Hertz Global Holdings Inc. brought in restructuring advisers to rework the rental-car company’s debt amid a bleak outlook for business trips and vacations.

Management is seeking advice from restructuring bankers at Moelis & Co. on ways to boost liquidity and avoid filing for Chapter 11 bankruptcy, according to people familiar with the situation.

One of the options that has been under discussion with bankers is raising cash by issuing new debt, Bloomberg previously reported. The maneuver would need an amendment to a secured debt facility, the people said, asking not to be identified while discussing a private matter. The situation remains fluid and plans could change, depending on market conditions and federal support.

A representative for Hertz, based in Estero, Fla., declined to comment. Andrea Hurst, a spokeswoman for Moelis, declined to comment. Hertz has $1 billion in liquidity and no significant corporate debt maturities until June 2021, according a March 26 filing.
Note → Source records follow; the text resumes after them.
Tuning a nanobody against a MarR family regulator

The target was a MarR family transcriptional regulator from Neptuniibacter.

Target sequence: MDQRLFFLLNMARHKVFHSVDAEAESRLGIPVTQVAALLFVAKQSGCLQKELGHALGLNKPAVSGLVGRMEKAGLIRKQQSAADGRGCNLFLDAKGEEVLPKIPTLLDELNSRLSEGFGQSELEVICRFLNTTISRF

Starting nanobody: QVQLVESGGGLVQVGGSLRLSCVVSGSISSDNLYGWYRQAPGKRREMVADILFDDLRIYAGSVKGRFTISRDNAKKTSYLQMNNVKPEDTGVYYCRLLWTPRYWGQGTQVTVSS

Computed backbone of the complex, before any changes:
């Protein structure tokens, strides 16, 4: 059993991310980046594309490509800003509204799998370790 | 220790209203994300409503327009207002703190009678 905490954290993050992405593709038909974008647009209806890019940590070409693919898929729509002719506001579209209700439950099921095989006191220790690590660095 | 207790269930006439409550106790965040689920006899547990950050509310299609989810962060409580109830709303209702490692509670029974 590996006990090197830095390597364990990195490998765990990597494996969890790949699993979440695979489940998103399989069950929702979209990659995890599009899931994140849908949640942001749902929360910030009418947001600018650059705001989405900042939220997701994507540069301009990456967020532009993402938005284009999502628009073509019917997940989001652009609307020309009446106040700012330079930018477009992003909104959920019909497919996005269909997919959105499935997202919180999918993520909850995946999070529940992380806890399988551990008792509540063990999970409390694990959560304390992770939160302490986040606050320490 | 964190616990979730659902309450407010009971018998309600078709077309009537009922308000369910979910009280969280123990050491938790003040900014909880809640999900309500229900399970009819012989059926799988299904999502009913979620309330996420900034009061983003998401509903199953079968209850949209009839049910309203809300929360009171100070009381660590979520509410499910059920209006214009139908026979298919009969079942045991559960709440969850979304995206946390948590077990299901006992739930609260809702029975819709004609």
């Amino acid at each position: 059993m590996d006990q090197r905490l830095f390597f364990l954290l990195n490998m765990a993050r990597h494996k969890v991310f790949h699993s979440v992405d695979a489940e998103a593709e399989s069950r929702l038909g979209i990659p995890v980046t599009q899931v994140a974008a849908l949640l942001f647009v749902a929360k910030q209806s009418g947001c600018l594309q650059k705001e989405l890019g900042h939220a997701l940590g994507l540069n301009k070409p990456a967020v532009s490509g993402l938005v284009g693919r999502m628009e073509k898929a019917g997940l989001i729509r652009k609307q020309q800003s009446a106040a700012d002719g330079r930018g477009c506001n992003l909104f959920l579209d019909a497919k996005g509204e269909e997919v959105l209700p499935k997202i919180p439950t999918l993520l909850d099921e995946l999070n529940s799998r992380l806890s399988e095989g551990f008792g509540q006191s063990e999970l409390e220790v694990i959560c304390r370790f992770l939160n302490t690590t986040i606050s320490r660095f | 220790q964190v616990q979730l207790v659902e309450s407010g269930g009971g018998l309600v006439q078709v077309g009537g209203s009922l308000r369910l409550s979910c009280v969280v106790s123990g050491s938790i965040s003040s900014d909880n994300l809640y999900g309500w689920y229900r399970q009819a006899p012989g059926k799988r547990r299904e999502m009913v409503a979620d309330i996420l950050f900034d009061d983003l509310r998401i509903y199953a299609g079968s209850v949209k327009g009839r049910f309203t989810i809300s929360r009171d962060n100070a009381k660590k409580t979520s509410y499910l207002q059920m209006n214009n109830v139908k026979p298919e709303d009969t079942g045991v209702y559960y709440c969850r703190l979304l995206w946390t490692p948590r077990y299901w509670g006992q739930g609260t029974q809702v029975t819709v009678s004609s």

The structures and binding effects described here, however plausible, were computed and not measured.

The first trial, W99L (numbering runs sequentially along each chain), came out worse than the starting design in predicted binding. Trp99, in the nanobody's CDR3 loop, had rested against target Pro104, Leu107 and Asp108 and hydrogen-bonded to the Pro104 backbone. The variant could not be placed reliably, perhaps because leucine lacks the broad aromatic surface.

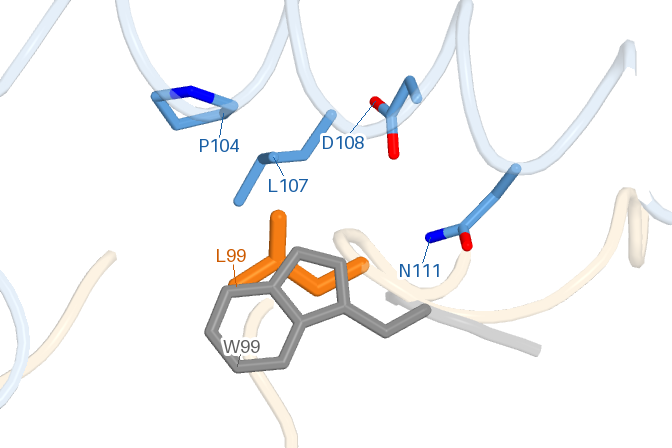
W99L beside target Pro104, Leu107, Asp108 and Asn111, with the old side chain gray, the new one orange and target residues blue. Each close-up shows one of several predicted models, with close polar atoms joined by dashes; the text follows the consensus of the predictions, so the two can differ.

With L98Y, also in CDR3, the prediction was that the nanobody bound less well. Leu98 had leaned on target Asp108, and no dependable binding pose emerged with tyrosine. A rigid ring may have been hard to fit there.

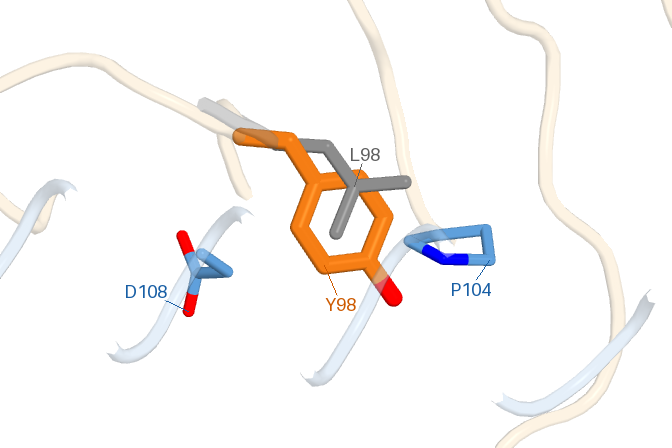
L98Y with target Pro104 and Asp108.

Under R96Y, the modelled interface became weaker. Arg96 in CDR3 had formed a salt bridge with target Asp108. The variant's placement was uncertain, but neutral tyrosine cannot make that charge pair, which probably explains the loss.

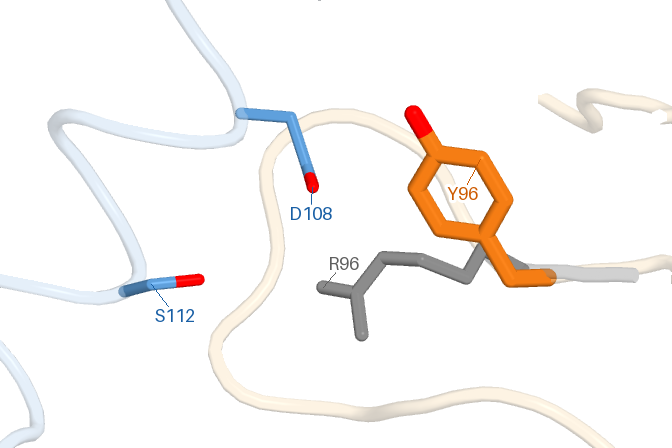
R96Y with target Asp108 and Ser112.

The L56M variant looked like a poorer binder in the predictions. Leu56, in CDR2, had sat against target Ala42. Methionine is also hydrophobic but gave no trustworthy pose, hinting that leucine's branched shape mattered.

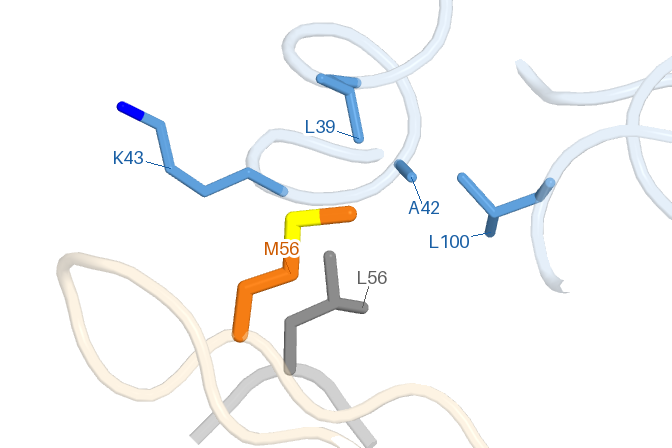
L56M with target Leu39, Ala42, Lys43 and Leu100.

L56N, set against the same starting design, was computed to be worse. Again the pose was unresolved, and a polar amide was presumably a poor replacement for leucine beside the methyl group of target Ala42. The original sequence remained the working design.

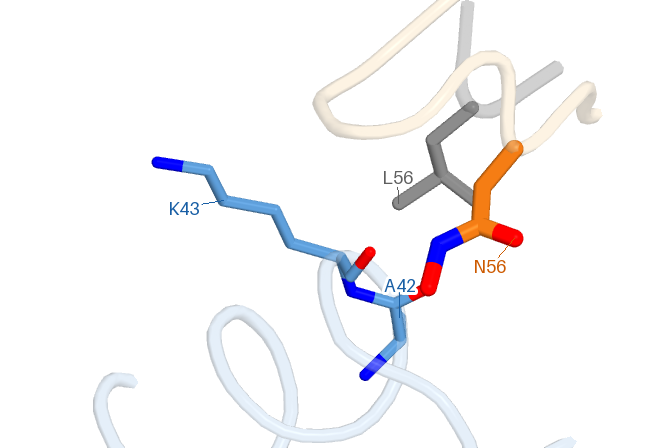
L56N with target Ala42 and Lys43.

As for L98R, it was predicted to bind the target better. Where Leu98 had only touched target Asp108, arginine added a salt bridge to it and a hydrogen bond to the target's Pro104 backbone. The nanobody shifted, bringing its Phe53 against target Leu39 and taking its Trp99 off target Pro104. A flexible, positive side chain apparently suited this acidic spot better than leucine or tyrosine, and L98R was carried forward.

Revenue at Hertz has been squeezed as governments around the world instruct their residents to stay at home for all but essential travel. The company’s brands include Dollar, Thrifty and Firefly. With cancellations soaring and new bookings scarce, CEO Kathy Marinello has been consolidating locations, cutting staff and reducing capital spending to preserve liquidity.
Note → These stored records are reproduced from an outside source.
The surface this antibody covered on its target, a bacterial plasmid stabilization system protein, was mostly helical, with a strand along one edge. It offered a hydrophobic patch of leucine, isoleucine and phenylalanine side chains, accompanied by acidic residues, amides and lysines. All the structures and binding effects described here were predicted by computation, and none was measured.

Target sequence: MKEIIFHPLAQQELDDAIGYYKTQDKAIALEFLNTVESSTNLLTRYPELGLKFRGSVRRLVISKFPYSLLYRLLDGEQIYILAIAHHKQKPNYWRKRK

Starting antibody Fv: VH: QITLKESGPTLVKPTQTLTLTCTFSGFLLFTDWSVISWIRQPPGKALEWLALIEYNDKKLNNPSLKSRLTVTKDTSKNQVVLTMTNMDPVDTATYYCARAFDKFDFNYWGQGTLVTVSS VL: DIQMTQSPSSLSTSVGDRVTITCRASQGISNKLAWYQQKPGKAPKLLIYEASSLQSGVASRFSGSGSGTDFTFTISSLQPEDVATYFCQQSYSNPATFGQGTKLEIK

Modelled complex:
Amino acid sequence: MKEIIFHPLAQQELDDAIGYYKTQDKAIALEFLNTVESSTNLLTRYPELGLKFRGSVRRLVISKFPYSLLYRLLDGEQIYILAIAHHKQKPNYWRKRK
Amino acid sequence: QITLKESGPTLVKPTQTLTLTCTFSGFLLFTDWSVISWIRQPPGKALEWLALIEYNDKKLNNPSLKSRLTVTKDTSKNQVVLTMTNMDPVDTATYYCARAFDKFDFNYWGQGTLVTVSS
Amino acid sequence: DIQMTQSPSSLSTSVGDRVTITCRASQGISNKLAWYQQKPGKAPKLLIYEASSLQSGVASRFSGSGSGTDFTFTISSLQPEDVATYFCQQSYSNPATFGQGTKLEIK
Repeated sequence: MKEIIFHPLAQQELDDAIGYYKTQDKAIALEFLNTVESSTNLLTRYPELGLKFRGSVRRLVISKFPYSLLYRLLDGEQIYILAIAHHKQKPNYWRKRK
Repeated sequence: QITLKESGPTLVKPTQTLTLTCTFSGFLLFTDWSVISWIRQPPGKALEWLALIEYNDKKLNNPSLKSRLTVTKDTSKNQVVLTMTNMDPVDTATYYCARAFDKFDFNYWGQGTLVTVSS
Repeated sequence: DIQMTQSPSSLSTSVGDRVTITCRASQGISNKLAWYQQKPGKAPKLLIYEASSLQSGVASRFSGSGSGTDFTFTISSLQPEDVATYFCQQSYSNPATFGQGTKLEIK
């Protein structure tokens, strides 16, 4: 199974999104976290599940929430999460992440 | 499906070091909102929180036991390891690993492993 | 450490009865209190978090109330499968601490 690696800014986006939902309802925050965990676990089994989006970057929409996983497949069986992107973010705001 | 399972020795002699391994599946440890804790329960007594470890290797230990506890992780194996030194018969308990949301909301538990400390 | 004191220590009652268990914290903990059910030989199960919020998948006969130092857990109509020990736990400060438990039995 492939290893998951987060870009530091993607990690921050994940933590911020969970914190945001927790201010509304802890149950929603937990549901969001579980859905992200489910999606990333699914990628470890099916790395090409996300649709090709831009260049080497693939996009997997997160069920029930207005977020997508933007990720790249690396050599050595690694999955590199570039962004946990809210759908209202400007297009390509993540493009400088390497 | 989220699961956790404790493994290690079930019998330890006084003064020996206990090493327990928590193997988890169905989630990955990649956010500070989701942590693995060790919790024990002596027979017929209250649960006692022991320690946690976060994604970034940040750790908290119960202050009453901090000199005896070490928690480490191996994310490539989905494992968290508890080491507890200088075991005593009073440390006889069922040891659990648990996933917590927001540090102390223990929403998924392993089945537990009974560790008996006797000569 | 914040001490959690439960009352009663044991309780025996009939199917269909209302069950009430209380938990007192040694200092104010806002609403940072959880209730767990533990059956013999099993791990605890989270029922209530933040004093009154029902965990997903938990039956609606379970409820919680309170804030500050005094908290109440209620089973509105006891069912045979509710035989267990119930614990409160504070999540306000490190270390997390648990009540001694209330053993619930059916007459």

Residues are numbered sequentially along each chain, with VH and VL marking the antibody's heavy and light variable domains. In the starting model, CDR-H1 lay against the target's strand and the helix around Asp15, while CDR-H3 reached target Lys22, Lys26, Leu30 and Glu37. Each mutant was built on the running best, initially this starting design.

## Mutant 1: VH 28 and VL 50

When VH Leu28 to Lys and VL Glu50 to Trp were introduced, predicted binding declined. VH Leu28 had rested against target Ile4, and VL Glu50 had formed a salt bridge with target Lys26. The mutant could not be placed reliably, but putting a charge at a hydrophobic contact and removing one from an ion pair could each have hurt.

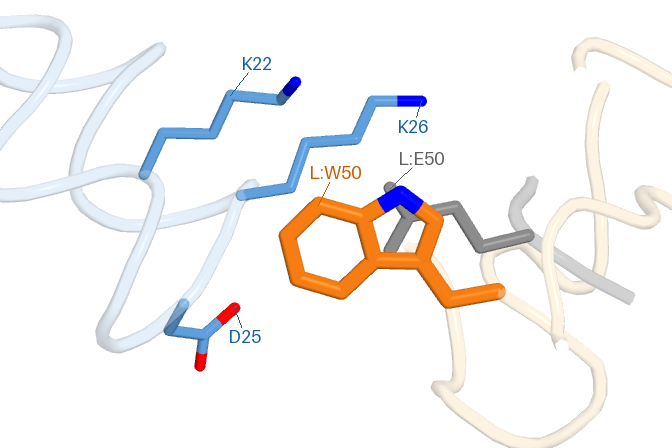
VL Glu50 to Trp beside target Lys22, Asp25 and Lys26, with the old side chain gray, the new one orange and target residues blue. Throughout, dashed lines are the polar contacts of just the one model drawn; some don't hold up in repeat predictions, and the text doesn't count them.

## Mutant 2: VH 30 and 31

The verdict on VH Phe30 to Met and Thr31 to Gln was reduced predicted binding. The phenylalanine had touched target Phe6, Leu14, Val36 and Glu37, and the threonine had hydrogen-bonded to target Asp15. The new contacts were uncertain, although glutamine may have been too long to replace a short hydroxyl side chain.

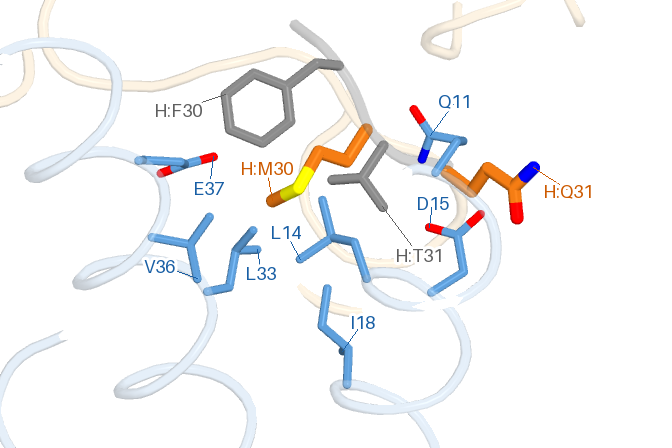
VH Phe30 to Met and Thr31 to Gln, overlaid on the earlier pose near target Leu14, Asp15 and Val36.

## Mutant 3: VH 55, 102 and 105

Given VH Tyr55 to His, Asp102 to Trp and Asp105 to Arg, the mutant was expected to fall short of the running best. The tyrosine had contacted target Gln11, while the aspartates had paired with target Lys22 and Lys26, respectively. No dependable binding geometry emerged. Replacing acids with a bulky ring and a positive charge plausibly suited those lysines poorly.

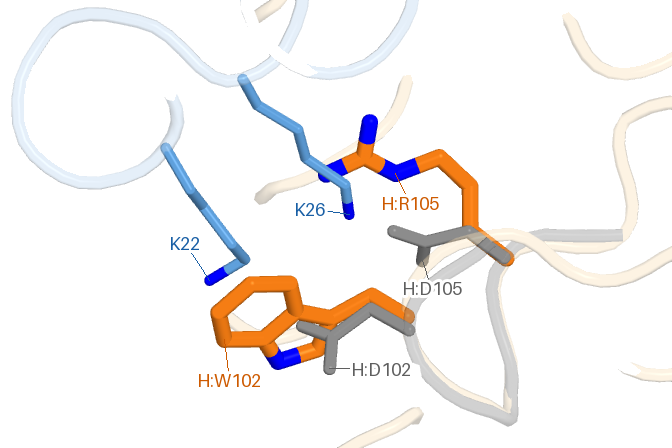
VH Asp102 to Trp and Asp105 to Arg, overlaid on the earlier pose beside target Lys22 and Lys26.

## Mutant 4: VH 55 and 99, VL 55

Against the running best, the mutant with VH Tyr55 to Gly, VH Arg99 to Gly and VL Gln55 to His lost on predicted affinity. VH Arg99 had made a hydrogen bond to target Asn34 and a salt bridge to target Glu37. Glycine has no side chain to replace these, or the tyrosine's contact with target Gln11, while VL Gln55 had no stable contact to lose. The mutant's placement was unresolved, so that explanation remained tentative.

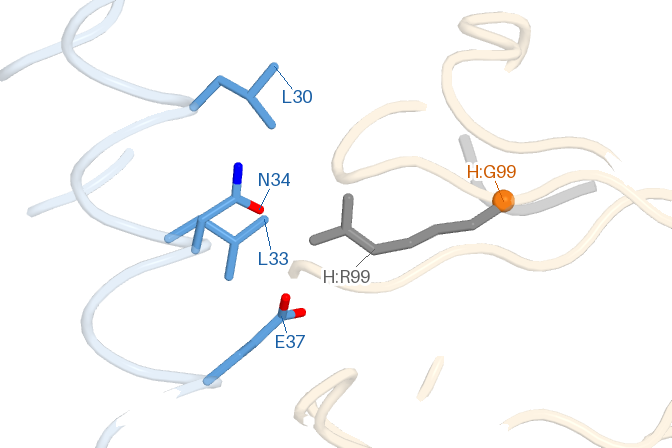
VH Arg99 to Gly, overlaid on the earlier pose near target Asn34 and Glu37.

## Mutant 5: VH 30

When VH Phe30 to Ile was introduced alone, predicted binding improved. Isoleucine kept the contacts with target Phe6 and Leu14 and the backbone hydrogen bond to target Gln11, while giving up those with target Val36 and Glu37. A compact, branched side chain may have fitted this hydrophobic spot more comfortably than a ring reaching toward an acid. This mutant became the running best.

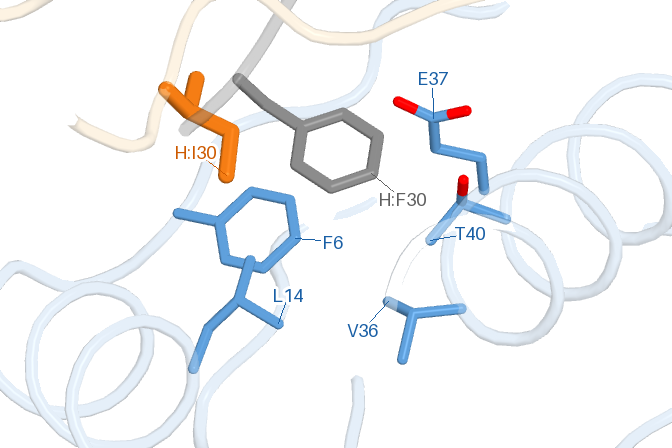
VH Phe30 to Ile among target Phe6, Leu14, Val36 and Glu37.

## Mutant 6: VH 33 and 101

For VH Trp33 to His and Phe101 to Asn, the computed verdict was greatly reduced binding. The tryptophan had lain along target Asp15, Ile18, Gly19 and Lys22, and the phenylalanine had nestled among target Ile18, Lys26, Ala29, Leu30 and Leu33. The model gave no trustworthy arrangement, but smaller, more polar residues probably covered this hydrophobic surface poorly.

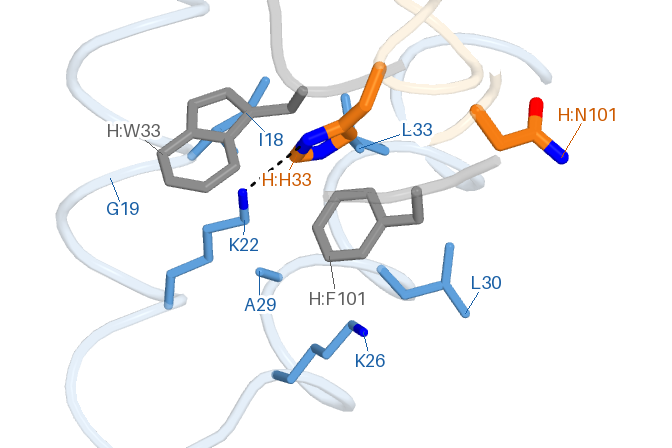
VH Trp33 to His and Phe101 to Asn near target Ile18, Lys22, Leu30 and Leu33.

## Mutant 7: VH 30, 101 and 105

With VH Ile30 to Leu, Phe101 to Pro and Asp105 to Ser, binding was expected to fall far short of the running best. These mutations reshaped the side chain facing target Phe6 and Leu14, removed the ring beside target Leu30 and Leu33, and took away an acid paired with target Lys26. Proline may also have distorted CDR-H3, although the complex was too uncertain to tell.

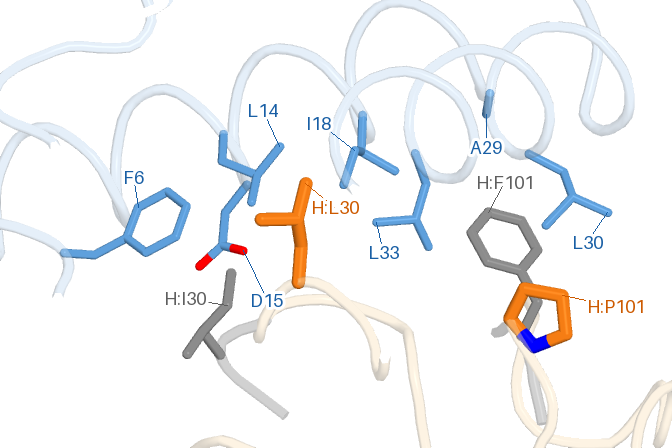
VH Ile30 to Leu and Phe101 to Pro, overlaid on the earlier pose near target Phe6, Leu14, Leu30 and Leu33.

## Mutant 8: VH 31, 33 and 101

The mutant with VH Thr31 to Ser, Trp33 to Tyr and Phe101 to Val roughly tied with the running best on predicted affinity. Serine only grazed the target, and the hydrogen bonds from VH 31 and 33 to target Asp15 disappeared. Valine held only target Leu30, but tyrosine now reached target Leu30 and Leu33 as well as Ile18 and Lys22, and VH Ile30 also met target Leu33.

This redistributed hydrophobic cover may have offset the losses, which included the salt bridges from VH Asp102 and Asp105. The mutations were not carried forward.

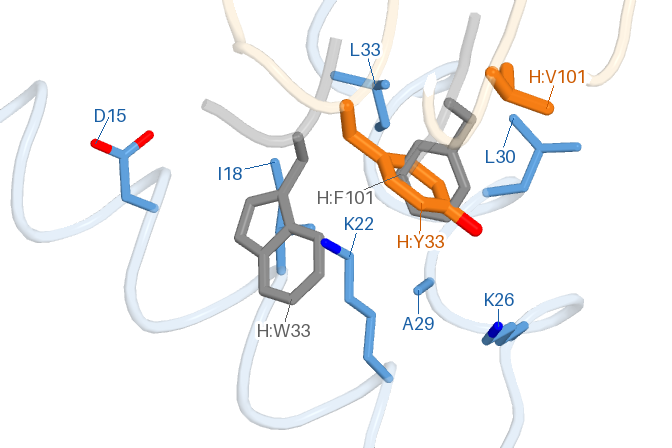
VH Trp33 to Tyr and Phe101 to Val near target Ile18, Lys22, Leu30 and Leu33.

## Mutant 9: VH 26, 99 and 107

The squeeze calls into question Hertz’s ability to manage its nearly $500 million of annual corporate interest expenses, Joel Levington of Bloomberg Intelligence said in a note.

More pressure will come from weak used car prices, according to S&P Global Ratings. That’s a problem because Hertz regularly retires and sells off thousands of older cars from its fleet, and the proceeds are needed to reinvest in new vehicles.

Bonds fall

Hertz’s loans and notes are trading at deeply distressed levels, with bonds maturing in 2024 falling to less than 30 cents on the dollar from around par as recently as last month. In credit markets, derivatives linked to the company are pricing in more than 95 percent odds of a default in the next three years.

“But we think it may be sooner than later — particularly since federal car-rental aid doesn’t appear to be forthcoming — to preserve liquidity and to help reorganize the company with a less-stressed balance sheet,” Levington wrote.

Elements of the potential financing deal were reported earlier by Reuters.